## Work to complete
Report the lines of the data below that contain the string "Amino".

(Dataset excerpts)
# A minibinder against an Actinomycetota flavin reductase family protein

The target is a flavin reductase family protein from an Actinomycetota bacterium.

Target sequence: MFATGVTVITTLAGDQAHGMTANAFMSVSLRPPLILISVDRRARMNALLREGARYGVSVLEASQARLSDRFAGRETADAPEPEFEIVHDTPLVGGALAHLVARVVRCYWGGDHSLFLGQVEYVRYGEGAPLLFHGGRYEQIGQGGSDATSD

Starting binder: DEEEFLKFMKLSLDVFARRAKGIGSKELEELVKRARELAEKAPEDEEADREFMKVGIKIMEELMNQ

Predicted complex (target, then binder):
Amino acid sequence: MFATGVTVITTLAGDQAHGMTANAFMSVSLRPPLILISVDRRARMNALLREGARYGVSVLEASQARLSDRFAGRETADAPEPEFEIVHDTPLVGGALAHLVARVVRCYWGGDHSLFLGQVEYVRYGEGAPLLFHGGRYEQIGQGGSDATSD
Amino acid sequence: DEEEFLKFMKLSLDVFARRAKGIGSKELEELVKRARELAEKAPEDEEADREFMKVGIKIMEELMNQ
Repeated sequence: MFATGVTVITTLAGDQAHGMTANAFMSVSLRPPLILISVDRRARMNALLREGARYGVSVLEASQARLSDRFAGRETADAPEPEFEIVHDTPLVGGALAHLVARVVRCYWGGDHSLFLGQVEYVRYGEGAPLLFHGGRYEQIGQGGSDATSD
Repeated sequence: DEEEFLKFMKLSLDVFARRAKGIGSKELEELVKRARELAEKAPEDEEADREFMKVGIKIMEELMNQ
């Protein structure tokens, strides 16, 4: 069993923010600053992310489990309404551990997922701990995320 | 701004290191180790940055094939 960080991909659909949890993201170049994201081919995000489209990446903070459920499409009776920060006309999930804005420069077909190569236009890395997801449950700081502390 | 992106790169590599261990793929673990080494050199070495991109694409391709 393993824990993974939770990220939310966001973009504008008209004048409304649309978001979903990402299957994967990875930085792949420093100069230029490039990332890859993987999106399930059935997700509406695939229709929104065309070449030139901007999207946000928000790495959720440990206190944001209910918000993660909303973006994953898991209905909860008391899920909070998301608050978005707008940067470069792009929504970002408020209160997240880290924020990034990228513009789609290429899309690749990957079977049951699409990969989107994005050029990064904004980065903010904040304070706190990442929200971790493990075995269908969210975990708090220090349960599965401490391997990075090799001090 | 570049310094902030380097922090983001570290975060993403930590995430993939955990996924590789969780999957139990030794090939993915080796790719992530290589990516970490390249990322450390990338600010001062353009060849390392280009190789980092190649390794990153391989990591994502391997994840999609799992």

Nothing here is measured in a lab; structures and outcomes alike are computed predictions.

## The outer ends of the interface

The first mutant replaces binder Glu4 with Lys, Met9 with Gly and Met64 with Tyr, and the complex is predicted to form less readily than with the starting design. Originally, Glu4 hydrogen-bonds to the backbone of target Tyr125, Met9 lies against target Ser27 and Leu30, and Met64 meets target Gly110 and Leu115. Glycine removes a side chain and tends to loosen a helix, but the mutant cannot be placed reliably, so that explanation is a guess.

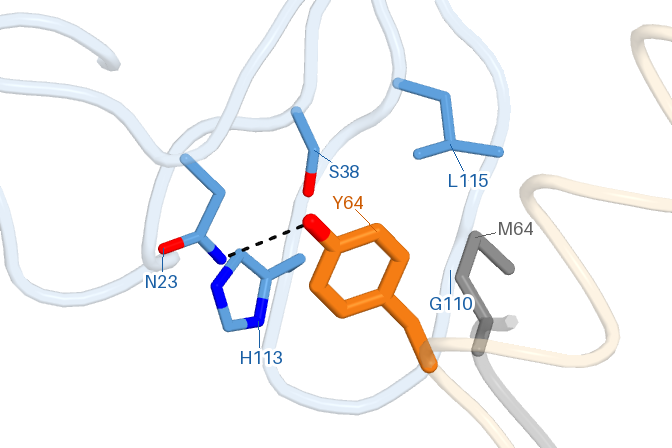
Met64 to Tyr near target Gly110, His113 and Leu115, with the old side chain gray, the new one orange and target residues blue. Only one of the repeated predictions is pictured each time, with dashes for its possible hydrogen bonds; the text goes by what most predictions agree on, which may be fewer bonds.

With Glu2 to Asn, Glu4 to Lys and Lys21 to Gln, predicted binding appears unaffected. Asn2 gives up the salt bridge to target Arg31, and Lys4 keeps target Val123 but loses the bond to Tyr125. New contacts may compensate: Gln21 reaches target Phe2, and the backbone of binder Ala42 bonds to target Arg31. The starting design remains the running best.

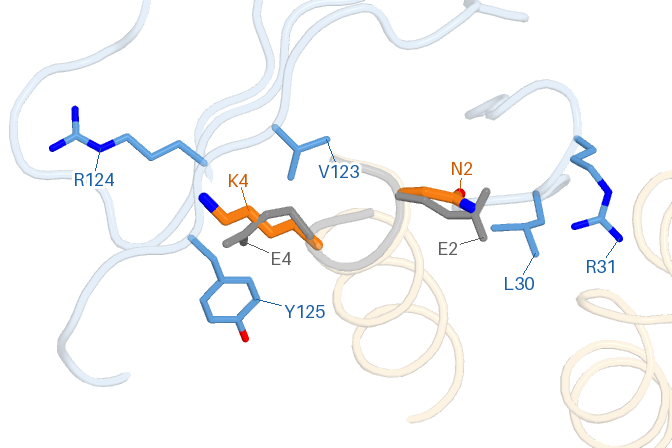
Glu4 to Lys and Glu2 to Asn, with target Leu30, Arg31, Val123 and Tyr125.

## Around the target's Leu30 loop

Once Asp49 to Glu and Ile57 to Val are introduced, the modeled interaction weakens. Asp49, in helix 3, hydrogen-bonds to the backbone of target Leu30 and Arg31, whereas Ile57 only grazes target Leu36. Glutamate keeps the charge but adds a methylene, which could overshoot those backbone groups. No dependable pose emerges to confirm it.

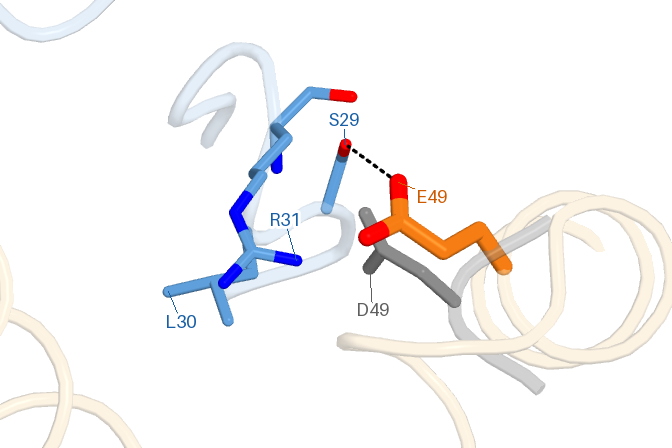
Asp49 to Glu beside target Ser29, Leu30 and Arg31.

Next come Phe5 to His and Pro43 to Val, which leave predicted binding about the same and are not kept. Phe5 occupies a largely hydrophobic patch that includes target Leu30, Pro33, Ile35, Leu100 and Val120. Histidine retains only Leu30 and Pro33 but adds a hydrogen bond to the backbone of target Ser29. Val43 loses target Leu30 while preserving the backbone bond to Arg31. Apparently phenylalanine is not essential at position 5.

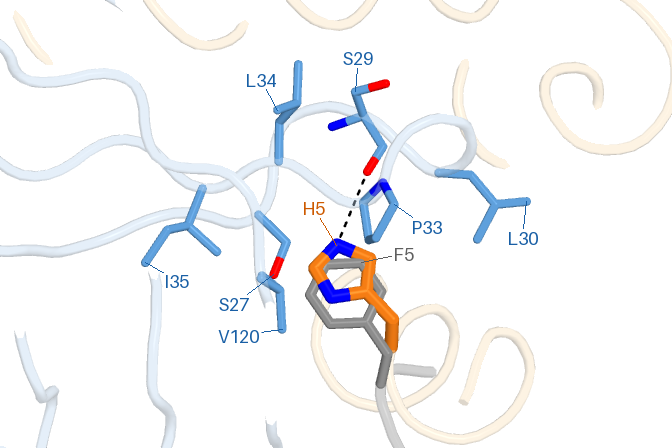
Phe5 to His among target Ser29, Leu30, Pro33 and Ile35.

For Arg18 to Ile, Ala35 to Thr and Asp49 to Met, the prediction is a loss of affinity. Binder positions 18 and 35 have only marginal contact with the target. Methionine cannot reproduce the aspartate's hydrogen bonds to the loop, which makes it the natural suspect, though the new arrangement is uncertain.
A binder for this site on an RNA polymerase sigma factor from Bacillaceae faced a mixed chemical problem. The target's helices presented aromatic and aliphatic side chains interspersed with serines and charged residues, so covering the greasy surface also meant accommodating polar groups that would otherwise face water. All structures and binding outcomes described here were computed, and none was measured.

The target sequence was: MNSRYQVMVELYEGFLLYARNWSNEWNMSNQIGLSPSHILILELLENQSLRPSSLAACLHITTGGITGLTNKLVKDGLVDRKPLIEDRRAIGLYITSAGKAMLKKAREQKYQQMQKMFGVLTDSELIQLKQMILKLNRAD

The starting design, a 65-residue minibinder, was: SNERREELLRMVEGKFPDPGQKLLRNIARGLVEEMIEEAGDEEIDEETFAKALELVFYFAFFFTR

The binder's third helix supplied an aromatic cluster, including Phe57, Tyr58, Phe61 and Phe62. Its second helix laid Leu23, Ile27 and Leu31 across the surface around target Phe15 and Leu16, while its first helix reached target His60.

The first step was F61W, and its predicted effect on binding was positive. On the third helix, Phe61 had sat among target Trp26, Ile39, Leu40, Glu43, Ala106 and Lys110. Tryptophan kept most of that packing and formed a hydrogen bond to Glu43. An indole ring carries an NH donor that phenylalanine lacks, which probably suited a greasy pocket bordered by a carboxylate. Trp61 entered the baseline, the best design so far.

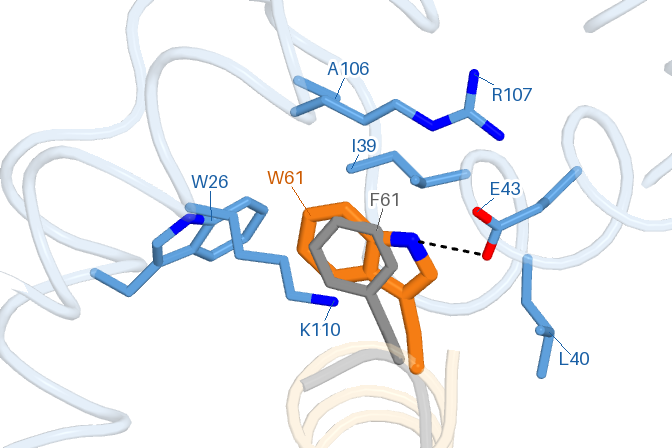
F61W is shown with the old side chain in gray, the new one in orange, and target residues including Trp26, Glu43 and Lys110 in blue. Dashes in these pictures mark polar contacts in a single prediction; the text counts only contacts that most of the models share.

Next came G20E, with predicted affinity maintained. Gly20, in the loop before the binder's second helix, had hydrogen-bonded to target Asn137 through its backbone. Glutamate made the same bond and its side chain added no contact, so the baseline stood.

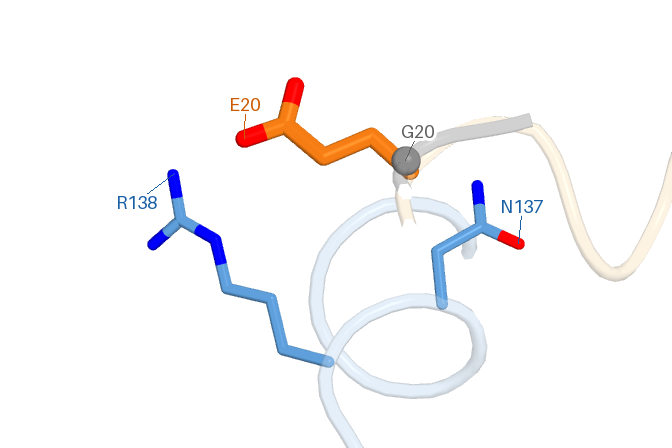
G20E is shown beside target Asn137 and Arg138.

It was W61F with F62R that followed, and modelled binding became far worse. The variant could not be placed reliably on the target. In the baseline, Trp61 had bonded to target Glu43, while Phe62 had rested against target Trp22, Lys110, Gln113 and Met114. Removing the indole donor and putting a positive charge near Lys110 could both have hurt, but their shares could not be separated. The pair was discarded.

## Task response
Amino acid sequence: MFATGVTVITTLAGDQAHGMTANAFMSVSLRPPLILISVDRRARMNALLREGARYGVSVLEASQARLSDRFAGRETADAPEPEFEIVHDTPLVGGALAHLVARVVRCYWGGDHSLFLGQVEYVRYGEGAPLLFHGGRYEQIGQGGSDATSD
Amino acid sequence: DEEEFLKFMKLSLDVFARRAKGIGSKELEELVKRARELAEKAPEDEEADREFMKVGIKIMEELMNQ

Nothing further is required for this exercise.